### Problem to work on
Copy all lines holding the word "platypus" from the entries.

Data records:
————————

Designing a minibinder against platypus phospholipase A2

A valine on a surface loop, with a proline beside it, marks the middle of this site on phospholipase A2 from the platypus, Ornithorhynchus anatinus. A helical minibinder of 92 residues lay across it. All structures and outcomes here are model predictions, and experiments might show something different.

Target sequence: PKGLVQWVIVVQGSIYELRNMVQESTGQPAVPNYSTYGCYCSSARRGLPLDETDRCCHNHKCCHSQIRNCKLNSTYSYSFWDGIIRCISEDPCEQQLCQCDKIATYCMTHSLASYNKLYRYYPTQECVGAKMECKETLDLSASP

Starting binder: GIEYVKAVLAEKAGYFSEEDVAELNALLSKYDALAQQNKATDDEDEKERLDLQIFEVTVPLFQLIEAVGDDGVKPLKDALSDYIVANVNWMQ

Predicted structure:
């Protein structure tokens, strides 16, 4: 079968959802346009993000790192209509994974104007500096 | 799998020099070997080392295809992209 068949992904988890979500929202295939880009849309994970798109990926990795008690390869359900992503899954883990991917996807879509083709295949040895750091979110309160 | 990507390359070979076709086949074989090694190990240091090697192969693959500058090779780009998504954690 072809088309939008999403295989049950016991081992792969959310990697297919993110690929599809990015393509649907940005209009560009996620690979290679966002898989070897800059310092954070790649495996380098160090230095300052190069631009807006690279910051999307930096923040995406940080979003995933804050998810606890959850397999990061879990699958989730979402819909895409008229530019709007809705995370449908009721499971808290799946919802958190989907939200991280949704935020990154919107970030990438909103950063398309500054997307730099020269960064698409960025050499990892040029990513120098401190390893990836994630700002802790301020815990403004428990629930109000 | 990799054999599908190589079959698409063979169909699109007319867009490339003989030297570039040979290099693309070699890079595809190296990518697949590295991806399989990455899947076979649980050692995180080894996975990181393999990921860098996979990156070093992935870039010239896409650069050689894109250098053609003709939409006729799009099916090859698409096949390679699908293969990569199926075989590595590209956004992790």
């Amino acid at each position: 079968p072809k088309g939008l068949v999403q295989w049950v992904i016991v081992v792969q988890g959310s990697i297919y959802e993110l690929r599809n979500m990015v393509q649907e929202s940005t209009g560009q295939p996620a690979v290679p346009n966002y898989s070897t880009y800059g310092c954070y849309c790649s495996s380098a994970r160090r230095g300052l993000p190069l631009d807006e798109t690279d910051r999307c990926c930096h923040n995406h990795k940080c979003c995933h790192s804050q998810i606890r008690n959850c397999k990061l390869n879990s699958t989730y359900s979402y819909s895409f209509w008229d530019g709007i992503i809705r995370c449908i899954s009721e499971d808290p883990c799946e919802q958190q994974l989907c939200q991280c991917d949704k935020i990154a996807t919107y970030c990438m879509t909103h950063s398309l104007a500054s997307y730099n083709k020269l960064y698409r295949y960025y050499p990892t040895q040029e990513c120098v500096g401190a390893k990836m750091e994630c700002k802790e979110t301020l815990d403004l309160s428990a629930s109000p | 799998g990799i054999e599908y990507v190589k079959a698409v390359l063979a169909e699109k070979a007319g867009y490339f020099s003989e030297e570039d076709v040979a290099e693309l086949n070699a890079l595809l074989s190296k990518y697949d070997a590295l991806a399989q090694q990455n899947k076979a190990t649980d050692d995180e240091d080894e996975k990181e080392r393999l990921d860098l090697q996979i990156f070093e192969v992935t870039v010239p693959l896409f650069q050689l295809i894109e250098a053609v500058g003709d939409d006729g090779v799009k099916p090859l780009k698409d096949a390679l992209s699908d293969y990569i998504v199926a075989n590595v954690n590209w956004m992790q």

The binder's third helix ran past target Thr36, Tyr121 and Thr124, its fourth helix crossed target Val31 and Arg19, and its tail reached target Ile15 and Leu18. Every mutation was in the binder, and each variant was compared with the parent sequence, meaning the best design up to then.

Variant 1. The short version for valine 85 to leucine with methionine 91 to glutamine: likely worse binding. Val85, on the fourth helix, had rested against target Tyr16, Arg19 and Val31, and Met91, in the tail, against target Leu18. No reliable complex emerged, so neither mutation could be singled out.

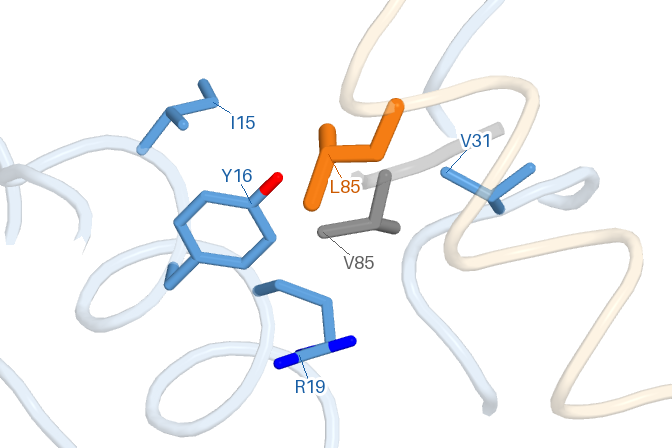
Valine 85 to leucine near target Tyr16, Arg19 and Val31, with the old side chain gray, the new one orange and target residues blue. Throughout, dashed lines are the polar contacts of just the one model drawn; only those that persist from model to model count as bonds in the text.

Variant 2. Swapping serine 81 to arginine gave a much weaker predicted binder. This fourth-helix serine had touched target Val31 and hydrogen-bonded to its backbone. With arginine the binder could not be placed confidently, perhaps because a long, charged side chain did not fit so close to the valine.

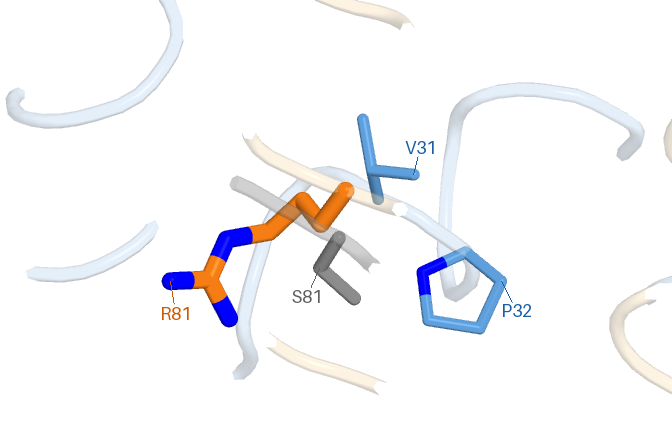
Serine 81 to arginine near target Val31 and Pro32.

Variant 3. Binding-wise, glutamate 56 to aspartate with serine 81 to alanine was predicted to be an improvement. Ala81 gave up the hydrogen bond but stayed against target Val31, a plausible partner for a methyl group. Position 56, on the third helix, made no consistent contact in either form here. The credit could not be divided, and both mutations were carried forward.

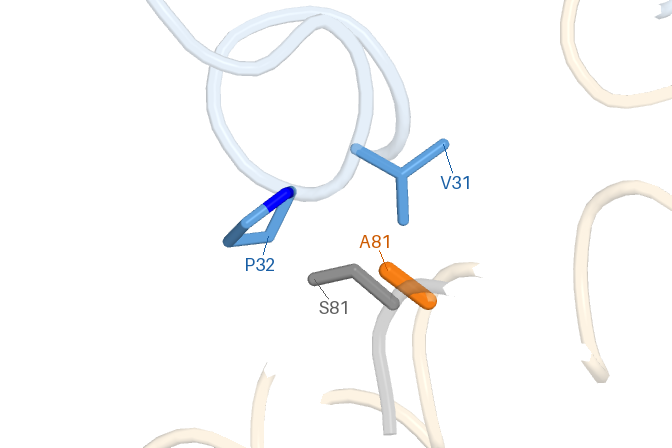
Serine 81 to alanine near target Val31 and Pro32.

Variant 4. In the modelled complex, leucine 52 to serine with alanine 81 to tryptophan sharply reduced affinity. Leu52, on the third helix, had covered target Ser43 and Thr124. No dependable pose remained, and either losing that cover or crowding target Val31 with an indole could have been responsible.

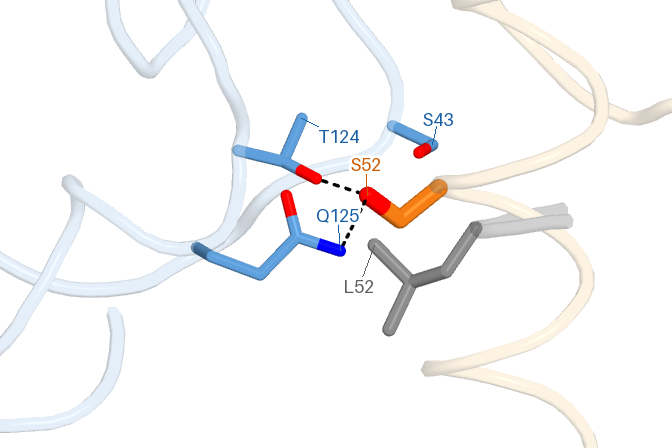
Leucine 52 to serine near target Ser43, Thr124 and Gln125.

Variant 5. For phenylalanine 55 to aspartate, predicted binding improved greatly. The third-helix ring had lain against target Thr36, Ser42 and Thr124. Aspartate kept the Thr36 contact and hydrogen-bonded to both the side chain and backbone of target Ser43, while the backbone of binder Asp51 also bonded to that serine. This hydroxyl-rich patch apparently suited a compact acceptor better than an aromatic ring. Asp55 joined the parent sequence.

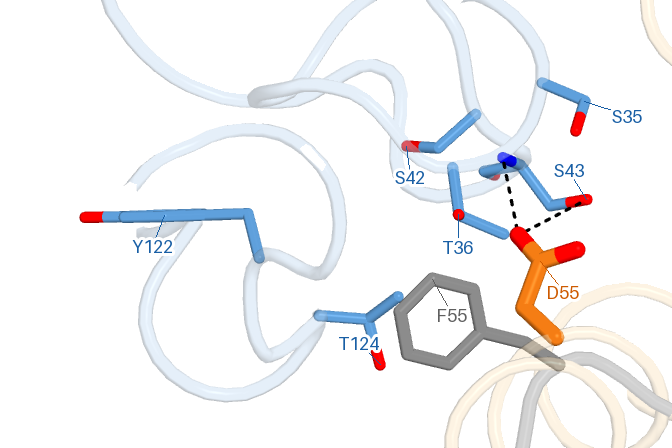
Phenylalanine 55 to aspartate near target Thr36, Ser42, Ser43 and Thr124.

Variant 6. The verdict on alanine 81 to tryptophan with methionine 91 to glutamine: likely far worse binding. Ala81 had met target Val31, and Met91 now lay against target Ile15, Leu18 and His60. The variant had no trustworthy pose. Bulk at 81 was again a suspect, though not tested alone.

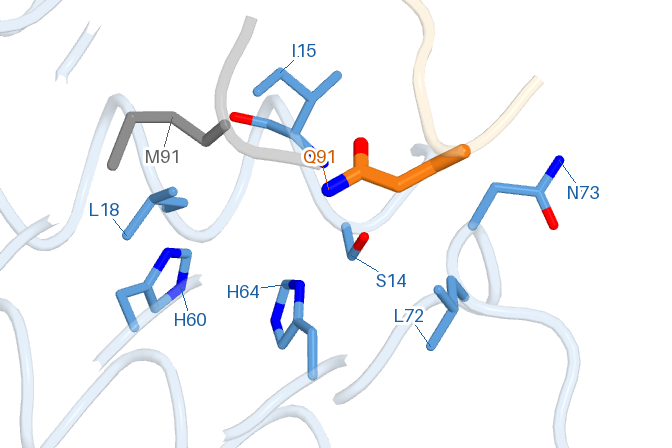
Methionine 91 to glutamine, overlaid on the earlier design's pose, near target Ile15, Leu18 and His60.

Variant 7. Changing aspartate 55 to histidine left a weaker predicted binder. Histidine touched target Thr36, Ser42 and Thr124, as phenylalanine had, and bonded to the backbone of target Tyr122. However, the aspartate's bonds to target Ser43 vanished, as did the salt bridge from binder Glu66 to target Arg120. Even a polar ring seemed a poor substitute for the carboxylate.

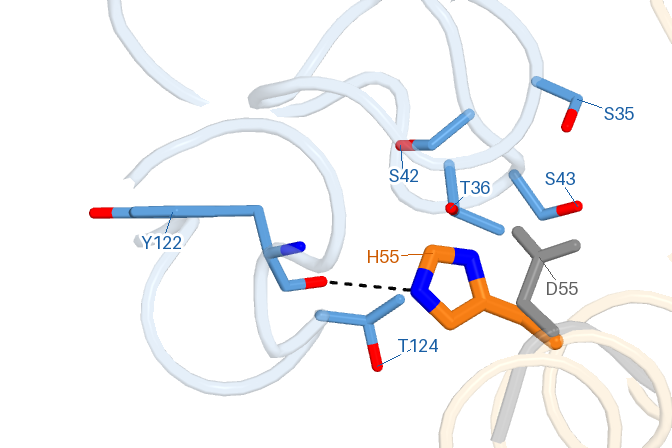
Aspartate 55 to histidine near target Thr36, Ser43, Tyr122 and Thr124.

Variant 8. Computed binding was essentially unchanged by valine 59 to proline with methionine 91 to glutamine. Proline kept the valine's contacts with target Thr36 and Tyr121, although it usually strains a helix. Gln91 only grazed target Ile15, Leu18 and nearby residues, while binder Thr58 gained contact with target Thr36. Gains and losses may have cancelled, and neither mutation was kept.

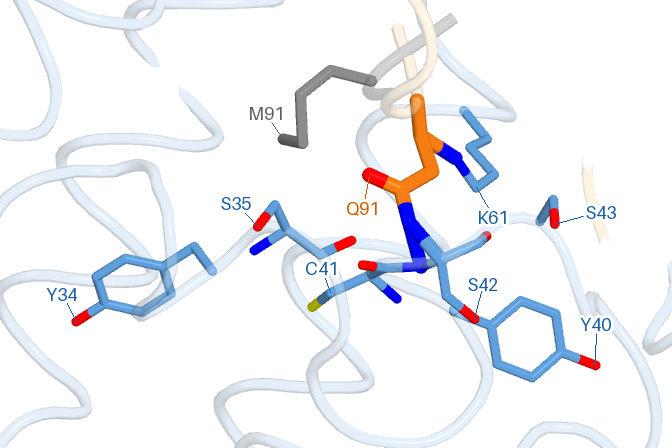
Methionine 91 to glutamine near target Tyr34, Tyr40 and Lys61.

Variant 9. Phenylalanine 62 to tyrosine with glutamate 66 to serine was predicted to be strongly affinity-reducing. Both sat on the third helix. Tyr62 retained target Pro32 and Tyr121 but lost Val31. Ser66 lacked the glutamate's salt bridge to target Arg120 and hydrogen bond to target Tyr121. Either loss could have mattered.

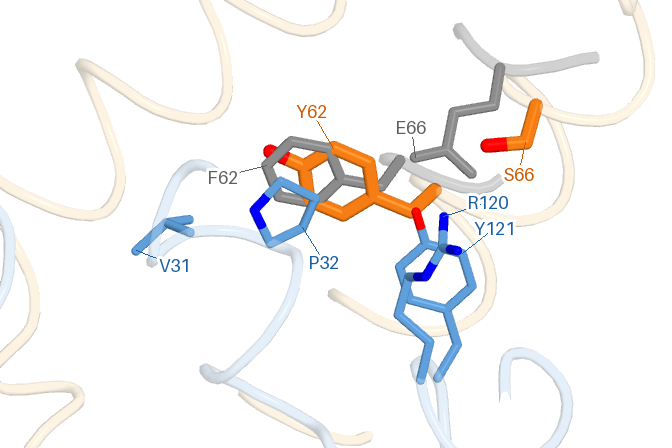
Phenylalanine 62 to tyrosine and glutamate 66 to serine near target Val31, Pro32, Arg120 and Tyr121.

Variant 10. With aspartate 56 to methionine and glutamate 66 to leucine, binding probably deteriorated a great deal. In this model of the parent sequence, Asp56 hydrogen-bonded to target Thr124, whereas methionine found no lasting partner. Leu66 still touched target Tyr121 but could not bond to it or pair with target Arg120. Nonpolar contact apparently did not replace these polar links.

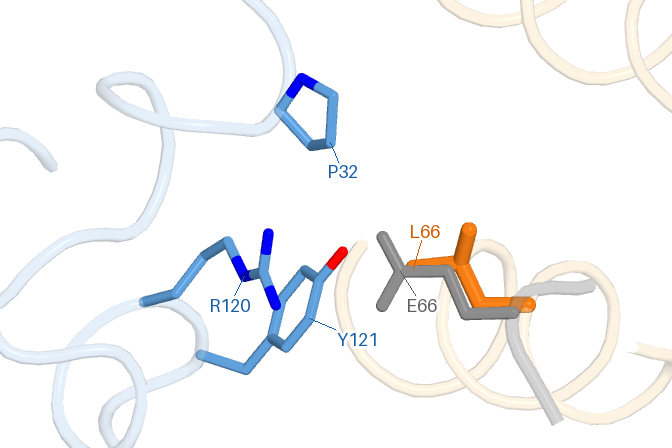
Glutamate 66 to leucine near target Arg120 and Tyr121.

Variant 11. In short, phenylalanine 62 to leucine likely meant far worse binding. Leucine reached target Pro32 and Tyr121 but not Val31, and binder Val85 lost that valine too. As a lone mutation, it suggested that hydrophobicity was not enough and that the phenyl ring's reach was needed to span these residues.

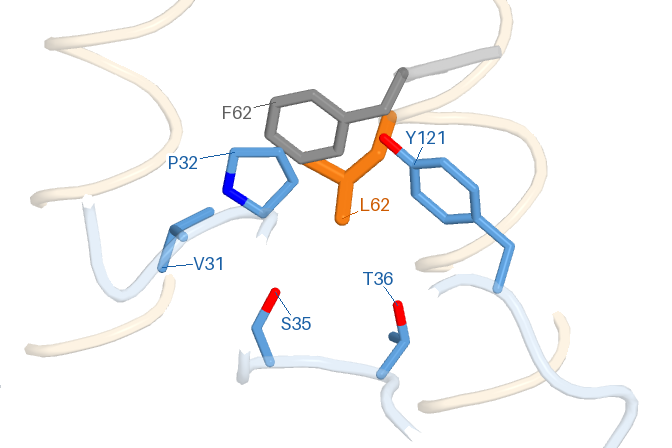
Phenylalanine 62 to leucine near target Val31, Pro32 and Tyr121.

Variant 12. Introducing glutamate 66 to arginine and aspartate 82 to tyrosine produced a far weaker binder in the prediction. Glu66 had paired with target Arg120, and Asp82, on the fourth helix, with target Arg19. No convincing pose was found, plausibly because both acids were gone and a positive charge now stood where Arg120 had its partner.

————————

### Expected output
Designing a minibinder against platypus phospholipase A2
A valine on a surface loop, with a proline beside it, marks the middle of this site on phospholipase A2 from the platypus, Ornithorhynchus anatinus. A helical minibinder of 92 residues lay across it. All structures and outcomes here are model predictions, and experiments might show something different.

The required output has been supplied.